> **Instructions to follow**
Go through the listing and return every line with "corrinoid" in it.

> **Exercise data**
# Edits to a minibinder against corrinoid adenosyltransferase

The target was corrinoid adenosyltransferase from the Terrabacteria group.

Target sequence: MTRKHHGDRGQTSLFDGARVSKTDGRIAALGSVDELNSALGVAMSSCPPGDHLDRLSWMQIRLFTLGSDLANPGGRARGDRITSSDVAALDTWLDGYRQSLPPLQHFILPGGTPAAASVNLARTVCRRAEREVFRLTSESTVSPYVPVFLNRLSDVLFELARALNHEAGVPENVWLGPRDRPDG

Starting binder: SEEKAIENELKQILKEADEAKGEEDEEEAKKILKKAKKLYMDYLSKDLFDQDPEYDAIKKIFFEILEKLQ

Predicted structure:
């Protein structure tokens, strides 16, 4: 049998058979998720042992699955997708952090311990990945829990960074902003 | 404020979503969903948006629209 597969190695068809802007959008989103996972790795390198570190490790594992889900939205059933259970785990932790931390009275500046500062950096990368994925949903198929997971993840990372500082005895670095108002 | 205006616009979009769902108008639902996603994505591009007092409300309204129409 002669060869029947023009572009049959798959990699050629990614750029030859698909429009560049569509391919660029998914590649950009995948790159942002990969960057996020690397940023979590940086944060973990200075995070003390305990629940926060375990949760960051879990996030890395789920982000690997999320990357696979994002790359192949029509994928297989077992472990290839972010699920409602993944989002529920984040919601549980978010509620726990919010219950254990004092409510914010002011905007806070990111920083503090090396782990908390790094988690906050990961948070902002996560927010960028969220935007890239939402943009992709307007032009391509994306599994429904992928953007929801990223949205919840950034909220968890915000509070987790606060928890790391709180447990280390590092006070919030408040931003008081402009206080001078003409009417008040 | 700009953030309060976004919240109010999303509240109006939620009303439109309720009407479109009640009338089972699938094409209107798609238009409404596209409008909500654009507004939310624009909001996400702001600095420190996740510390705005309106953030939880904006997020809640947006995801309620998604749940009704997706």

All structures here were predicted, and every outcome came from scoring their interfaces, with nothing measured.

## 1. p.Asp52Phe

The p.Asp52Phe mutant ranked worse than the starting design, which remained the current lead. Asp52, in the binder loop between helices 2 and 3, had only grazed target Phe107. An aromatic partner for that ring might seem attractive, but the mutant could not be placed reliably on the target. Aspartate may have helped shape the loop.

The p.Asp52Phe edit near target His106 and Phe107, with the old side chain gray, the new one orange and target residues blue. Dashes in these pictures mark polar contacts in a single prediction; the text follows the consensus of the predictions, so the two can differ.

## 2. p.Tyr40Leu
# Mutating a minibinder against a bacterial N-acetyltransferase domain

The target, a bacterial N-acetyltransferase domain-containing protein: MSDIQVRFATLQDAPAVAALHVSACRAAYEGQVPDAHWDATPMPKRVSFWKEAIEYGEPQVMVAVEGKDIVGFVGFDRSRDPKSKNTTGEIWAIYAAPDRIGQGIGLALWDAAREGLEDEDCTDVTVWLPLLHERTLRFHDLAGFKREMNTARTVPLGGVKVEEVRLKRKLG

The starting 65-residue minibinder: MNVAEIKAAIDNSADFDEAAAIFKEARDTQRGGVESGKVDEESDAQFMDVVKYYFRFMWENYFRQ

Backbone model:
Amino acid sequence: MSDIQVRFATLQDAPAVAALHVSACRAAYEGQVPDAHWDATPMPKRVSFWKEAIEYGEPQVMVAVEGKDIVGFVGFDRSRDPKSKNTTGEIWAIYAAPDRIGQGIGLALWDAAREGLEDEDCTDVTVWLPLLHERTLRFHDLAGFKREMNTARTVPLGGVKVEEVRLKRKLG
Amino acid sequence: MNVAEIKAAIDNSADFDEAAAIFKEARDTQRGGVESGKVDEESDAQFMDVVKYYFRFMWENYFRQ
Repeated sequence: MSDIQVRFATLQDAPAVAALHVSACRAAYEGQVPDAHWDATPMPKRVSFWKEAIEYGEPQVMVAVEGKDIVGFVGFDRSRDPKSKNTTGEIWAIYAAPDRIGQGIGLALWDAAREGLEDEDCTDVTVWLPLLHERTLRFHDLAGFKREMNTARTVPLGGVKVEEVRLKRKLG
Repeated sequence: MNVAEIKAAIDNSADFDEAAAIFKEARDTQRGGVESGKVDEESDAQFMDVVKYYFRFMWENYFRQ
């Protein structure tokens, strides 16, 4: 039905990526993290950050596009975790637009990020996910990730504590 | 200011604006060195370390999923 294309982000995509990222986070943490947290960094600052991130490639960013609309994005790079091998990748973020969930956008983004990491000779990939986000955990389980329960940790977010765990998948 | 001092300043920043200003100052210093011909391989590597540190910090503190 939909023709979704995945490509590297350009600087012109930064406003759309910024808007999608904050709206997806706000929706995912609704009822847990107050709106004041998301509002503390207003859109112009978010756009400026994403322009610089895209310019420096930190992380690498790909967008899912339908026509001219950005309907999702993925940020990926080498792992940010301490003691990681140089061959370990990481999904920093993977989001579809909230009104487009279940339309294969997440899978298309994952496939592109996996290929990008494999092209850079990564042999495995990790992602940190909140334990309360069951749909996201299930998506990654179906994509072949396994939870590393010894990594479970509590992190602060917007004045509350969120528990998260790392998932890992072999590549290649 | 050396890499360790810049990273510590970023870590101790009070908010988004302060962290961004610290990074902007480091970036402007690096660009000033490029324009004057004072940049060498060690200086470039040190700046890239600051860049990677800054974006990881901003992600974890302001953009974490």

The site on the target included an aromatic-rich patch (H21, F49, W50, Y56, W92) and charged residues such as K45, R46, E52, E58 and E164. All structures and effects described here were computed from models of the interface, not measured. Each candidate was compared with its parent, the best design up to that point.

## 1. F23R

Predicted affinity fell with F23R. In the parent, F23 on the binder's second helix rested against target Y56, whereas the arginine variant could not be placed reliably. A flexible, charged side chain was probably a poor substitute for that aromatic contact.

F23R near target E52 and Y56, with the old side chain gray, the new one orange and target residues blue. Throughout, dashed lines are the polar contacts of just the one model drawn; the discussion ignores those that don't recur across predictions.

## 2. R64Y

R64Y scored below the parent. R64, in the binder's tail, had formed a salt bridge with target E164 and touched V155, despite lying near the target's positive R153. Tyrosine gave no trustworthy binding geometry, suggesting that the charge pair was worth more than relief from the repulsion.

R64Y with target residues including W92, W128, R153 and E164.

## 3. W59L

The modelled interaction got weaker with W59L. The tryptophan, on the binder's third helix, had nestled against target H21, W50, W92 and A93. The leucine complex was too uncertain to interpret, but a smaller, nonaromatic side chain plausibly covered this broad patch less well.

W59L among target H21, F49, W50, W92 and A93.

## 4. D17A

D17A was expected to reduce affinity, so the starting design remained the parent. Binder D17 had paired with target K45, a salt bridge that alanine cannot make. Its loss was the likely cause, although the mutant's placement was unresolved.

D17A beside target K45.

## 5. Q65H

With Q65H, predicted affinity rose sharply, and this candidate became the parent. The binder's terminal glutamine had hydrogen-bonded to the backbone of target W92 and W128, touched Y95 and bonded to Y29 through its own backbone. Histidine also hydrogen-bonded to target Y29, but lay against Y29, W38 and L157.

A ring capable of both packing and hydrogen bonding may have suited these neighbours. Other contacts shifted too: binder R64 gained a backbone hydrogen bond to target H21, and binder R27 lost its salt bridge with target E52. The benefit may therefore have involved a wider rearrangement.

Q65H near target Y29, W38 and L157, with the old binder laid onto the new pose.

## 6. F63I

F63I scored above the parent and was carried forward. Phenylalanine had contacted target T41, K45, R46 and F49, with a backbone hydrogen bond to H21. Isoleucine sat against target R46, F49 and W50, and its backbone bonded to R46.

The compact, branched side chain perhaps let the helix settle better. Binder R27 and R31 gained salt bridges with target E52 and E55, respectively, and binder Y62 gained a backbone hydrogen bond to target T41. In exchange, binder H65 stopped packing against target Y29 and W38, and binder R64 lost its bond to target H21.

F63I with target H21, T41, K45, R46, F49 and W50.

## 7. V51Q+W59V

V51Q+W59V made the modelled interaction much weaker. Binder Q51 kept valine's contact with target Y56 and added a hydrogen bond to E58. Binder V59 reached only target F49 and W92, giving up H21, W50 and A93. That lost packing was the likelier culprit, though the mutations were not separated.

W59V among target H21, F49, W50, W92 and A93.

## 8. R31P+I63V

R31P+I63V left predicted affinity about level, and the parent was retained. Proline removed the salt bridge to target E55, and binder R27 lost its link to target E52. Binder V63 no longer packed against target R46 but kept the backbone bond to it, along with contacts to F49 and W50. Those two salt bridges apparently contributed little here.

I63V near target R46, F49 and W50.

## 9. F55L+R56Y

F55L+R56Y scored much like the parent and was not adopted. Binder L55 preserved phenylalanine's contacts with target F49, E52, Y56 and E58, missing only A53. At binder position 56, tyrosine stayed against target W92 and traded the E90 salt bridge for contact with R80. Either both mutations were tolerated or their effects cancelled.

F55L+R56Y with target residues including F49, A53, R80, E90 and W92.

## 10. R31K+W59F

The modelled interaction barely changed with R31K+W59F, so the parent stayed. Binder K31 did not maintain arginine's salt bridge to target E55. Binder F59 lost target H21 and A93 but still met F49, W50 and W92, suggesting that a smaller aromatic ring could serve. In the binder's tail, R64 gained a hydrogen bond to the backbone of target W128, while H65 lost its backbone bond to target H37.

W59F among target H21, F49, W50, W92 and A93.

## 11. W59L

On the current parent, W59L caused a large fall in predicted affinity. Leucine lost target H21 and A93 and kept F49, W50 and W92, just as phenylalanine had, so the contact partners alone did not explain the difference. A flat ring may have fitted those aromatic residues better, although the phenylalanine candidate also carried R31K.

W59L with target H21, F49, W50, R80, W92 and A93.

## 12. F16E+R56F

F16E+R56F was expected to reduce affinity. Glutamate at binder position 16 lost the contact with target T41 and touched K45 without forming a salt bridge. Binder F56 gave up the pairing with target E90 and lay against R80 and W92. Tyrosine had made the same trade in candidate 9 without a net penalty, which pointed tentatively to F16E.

> **Task result**
# Edits to a minibinder against corrinoid adenosyltransferase
The target was corrinoid adenosyltransferase from the Terrabacteria group.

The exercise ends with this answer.